P&G Hygiene Healthcare Ltd.
P&G is among the best-known FMCG companies in India. Procter and Gamble Hygiene & Health Care Limited and Gillette India Limited are the company’s most important affiliates. In India, Procter & Gamble is worth a total of ₹45,752.11 billion rupees.
Nestle is the best company in terms of 5-year returns. In recent years, Nestle India has witnessed tremendous growth, resulting in a market capitalization of ₹1.95 lac crores. Due to the breadth of its product offerings, it is the largest and most successful fast-moving consumer goods (FMCG) company in India.
Nestle S.A. is one of the world’s largest players in the food and beverage sector, holding a 62.7% stake in the Indian unit. One of the many benefits to the Nestle brand is that Nestle India has access to its parent company’s advanced technology and formidable R&D resources. For the past five years, the firm’s PAT has risen by a CAGR of 18%.
Besides, it has kept a healthy return on equity (ROE) of 113% and a return on capital employed (ROCE) of 147%. In addition, the debt-to-equity ratio is extremely low, at only 0.13. Operating margins have been stable at around 22.2% on average.
Dabur India Ltd.
Dabur, founded in Kolkata, made its name as a maker of medical supplies. The firm manufactures products such as ayurvedic medicine, food, and cosmetics. The 5.5% market share that Dabur has achieved in the FMCG stocks category places it among India’s top consumer goods companies.
Consider the following points before investing in an FMCG company
It is important to take into account certain factors before you decide to invest in an FMCG company.
Future growth potential
Among the most important considerations when investing in FMCG stocks is the growth potential of the stock and the sector as a whole.
If you want to invest wisely, you need to look at a company’s track record and find the ones with the most potential for expansion. Such businesses have a better chance of increasing their share price and generating greater profits in the future.
Current financial results
Profit margins, revenues, return on assets, return on capital employed, return on equity, etc., are just some indicators of a company’s current performance that you should examine. If you want to know what’s happening in the business world, keep an eye on the quarterly reports and any industry-related news or policies.
The fast-moving consumer goods industry in India is booming. There has been an increase in the size of the fast-moving consumer goods (FMCG) market due to consumers’ increasing demand for branded products. Investments in FMCG stocks in India offer promising returns, especially in light of the Indian government’s efforts to modernize the industry.
Why should I invest in FMCG stocks in India in 2023?
Invest in FMCG stocks for stability and growth.

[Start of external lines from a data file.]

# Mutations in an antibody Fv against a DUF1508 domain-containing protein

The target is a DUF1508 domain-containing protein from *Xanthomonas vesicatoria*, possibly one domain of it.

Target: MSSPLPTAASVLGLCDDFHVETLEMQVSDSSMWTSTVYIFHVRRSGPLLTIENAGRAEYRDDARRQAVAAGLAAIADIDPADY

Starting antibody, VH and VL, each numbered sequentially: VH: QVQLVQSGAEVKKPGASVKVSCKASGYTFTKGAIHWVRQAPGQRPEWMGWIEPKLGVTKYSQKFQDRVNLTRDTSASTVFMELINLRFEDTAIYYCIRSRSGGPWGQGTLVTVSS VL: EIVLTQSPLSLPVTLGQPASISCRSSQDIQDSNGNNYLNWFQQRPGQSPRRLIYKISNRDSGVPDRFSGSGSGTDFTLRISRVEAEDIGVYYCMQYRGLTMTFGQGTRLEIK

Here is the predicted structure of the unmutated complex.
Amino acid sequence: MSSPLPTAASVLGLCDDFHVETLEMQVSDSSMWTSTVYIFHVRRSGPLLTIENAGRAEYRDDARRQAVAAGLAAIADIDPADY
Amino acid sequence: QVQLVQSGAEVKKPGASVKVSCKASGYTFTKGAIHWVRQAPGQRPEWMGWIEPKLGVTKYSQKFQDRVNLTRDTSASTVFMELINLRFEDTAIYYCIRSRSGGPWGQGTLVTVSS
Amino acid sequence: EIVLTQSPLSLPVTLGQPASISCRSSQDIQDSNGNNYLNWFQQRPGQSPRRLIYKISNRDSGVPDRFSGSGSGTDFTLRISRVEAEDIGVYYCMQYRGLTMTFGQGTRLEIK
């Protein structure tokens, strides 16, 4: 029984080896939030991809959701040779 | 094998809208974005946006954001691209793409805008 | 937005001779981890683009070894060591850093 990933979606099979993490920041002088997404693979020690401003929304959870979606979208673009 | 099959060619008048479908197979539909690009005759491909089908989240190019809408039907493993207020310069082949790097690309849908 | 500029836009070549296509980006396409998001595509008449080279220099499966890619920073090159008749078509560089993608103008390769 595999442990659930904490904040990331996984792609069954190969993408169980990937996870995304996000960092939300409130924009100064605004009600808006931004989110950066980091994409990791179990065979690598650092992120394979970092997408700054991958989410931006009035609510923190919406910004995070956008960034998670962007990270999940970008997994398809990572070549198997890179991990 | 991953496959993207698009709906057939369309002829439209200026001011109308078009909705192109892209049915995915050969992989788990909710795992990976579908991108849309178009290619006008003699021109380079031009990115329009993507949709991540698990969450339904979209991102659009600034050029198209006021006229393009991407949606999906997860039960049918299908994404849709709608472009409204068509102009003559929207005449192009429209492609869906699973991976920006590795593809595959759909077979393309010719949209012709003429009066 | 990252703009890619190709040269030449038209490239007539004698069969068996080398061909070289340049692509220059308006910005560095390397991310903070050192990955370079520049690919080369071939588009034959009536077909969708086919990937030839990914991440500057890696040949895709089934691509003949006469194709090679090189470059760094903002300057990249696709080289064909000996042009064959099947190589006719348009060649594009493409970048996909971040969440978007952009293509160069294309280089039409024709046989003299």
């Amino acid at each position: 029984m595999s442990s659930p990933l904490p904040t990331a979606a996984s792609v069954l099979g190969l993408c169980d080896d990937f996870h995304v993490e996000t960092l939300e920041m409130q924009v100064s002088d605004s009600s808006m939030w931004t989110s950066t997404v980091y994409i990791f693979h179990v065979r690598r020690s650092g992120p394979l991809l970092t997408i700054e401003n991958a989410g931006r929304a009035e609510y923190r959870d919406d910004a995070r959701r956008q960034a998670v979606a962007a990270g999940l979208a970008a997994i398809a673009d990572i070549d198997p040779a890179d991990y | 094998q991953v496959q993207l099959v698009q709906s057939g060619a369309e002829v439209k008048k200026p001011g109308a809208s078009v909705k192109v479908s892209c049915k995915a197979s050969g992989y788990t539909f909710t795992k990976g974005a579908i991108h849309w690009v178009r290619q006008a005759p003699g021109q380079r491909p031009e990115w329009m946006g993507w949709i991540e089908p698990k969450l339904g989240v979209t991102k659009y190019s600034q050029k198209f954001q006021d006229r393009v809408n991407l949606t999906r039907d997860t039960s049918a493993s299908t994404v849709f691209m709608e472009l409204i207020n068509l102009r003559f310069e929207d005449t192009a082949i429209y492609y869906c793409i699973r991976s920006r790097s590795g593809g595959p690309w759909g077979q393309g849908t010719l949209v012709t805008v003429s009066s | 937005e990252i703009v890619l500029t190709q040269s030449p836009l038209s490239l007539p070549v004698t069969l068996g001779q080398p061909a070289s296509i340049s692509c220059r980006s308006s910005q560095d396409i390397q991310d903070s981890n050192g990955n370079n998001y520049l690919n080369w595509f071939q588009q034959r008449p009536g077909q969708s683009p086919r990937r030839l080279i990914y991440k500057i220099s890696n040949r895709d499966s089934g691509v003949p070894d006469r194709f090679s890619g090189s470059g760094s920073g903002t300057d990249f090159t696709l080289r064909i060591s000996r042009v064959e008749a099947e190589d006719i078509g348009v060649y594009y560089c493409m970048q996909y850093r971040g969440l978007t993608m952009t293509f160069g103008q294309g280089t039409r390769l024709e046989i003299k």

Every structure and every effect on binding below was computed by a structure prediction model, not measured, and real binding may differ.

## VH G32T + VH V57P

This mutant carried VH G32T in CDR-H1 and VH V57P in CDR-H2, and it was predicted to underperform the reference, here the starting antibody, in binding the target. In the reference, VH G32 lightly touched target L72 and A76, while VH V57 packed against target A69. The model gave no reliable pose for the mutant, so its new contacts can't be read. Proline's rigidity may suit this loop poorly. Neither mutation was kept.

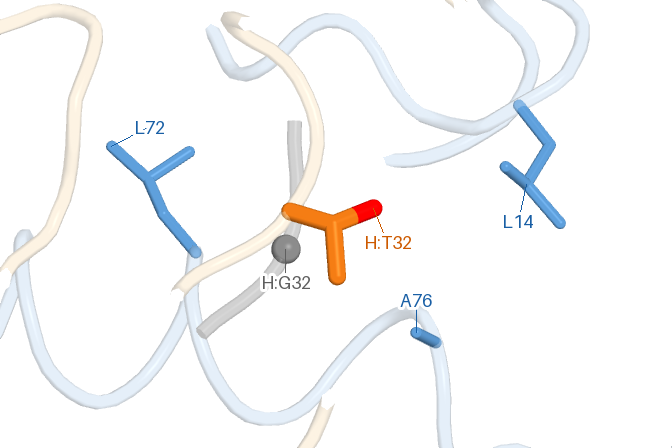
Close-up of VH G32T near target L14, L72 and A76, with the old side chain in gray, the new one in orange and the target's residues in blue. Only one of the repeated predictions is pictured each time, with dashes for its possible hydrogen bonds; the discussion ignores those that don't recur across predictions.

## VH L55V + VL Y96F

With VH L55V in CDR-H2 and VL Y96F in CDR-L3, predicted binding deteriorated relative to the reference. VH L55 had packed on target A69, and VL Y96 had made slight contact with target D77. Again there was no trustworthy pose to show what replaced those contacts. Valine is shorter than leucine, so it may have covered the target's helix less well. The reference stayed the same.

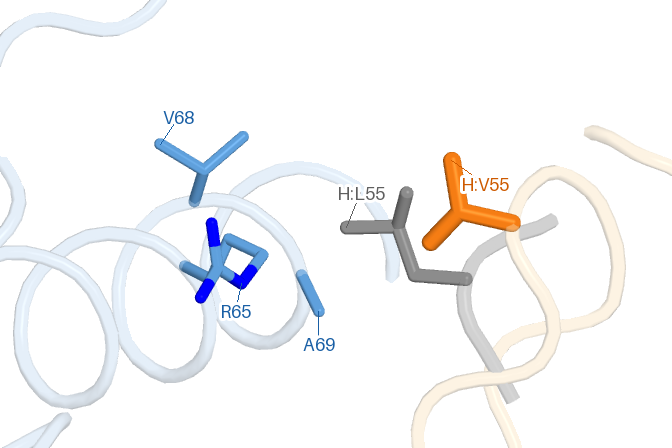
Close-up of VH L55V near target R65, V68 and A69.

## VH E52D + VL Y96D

Rising middle class and constant demand make them a wise investment choice in 2023.
What are the tax implications of investing in FMCG stocks in India?
Tax implications on Indian FMCG stocks vary based on your holding period. Short-term gains are taxed at regular rates; long-term gains have lower tax rates.
Are there any regulatory considerations for investing in Indian FMCG stocks?
Investing in Indian FMCG stocks may involve compliance with SEBI and RBI regulations. Consult a financial advisor for specific guidance.